他见我收下,瞬间有了笑容,“我给你带上。”
“不用。”
奈何他当没听到似的,自顾自把平安扣戴到我脖子上,他心满意足地笑了。
就在这时,我爹一瘸一拐地往家走来。我赶紧出去扶着他,他右腿上红肿了一片。我问:“爹你这是怎么了?”
我爹说,他去除地里的草,不小心踩到蚂蚁窝上。地里的蚂蚁毒得很,一口咬上就能肿起个大包。
给我爹上完药后,我站在门框旁边,不禁陷入沉思。
郁东识说:“你们村最近是不是流年不利呀,怎么一个接一个的出事呢?”
我想起宿吴子曾经说过,三卜这个守村人逝去,便会有灾祸降临黄石村。我原本还不信,可现在是不得不信了。
“哎你发什么愣啊?”他问。
我回过神来,叹了口气,自己一个人出去溜达。
走着走着,不自觉来到祠堂。我停下脚步,见祠堂外边有许多纸钱,是最近新撒的。
我独自一人走了进去,看着空荡荡的祠堂,想到光是今年,祠堂就已经送走了四个人:左子他爷爷、九嬷、三卜、哑婆她男人。
死人是大事,可能是我以前没留意到还是怎样,我总感觉以前很少死人的,不像现在,还没到半年,就没了四个。

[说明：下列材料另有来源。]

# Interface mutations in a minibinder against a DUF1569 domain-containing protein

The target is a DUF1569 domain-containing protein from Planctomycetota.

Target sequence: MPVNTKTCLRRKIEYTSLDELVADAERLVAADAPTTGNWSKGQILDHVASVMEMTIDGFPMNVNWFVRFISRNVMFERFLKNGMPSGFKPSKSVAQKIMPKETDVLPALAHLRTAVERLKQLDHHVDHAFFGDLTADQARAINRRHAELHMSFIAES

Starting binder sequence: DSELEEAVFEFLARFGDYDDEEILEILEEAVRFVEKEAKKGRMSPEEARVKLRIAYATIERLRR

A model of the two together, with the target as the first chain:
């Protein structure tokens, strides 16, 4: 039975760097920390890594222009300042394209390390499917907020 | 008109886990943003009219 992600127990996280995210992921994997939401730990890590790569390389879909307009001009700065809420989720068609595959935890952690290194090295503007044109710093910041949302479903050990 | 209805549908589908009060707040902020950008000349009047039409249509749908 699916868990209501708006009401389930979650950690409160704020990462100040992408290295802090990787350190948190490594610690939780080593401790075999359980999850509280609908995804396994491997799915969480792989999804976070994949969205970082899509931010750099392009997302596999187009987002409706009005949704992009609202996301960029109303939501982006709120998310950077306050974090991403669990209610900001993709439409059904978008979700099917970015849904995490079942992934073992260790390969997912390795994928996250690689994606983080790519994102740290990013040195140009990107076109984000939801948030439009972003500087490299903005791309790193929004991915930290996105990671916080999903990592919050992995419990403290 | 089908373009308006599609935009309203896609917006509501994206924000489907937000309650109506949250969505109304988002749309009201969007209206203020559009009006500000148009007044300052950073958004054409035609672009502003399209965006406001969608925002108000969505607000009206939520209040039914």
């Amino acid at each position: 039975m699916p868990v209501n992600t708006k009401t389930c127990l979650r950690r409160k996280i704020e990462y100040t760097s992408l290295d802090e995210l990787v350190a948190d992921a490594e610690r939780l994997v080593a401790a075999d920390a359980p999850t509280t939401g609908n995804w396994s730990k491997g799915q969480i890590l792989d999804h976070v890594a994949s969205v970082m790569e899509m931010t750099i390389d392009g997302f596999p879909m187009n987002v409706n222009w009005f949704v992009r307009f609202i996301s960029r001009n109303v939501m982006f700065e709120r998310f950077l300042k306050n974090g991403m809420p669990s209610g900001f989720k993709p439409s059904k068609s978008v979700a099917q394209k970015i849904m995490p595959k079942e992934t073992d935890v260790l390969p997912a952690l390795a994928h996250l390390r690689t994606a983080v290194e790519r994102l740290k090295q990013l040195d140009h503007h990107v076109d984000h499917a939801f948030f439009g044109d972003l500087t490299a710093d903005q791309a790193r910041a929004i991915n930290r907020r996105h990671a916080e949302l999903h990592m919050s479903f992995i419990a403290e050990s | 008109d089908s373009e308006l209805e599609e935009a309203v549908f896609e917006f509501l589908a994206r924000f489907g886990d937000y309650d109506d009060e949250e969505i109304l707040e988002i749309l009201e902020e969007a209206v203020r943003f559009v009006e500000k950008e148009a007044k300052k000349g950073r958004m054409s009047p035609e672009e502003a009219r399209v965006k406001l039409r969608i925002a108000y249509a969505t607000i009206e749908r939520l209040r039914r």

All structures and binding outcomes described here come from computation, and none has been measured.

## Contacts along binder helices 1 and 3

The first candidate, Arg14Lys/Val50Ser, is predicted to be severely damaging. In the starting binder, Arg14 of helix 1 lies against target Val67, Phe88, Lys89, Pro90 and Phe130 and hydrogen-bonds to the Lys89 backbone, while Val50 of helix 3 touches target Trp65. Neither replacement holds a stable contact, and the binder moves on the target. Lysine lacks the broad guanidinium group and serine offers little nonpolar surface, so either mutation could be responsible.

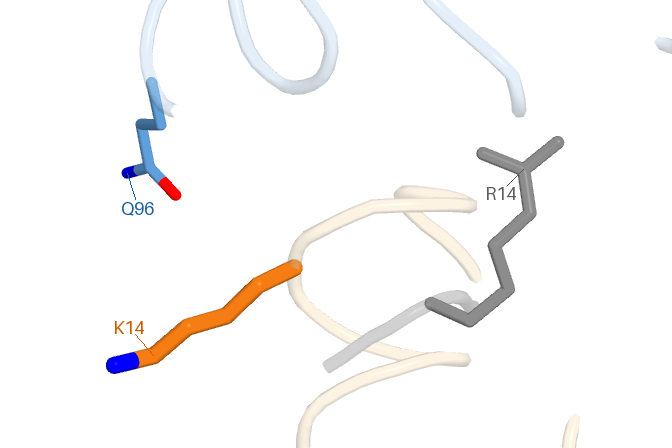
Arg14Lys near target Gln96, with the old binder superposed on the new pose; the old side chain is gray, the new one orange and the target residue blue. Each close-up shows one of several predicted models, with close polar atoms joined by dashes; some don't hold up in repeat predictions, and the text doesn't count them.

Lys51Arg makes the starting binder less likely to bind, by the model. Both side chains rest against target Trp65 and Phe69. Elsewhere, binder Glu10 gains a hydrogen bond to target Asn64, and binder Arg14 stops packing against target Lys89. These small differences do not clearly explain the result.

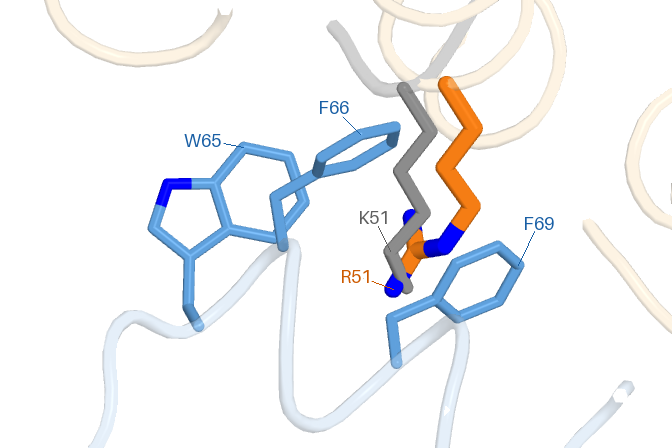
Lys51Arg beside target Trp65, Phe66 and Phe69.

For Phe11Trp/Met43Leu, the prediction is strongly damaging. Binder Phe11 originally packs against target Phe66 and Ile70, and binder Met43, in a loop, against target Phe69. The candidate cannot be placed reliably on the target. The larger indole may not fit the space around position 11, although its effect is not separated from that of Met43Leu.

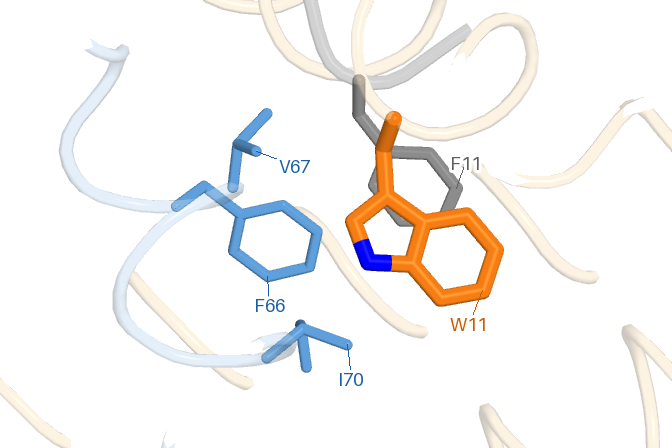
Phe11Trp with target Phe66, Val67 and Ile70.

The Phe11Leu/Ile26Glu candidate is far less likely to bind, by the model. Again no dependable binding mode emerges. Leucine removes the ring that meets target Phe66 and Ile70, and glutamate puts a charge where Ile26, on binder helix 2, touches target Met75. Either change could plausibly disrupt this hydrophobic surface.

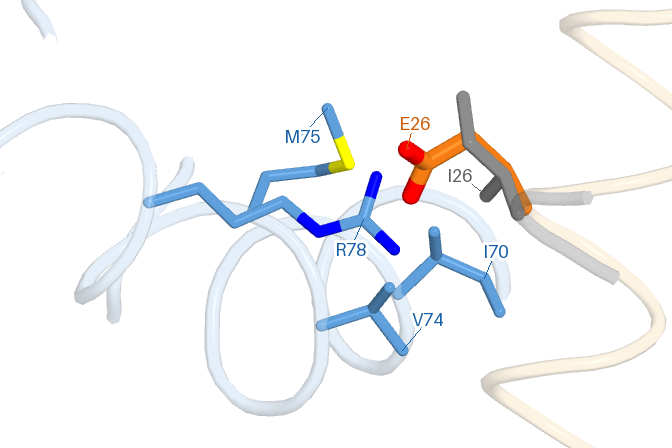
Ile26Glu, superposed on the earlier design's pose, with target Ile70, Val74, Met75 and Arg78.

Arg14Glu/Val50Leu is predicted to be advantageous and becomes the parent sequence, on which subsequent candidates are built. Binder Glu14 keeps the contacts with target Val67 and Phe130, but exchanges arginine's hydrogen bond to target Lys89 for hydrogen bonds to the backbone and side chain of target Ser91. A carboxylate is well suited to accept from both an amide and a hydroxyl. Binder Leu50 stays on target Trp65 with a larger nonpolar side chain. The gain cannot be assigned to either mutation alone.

随后我离开祠堂,看到哑婆一个人坐在树底下发呆。她似乎要比之前更加消瘦,面色黑黄黑黄的,脸上的褶皱越发多了。
看到我来,她直勾勾地看着我,仿佛要把我给看穿了。她看我的眼神,要比之前更加怨恨,甚至还带了杀意。
我怕和她对视,忙加快脚步离开。我能感受得到,她似乎是把内心所有的积怨都倾注在我身上。她看我的眼神,和茅婆三看我的眼神,是相同的,都对我恨之入骨。
我实在想不懂,村子里那么多人,为何她独独厌恶我呢,十几年来从未改变过。明明我和她无冤无仇,甚至没有交流过。
想着这些,我心中的思绪多了起来,眼下当真是多事之秋。
为着我爹的伤,我妈身体又不宜过度操劳,我是不好再回去观里的,便留下来帮帮家里,郁东识也留了下来。
晚上听着我妈讲村里的事,无非就是艰难二字。
“以前再怎样,都是平平淡淡的,不富贵,也不至于穷到吃不上饭,好歹是无病无灾的。偏偏今年,不知触了哪里的霉头,家家都不大顺了。”我妈唠叨着说。
“可不是,寒旱又旱,涝又涝,没个安稳。”我爹说。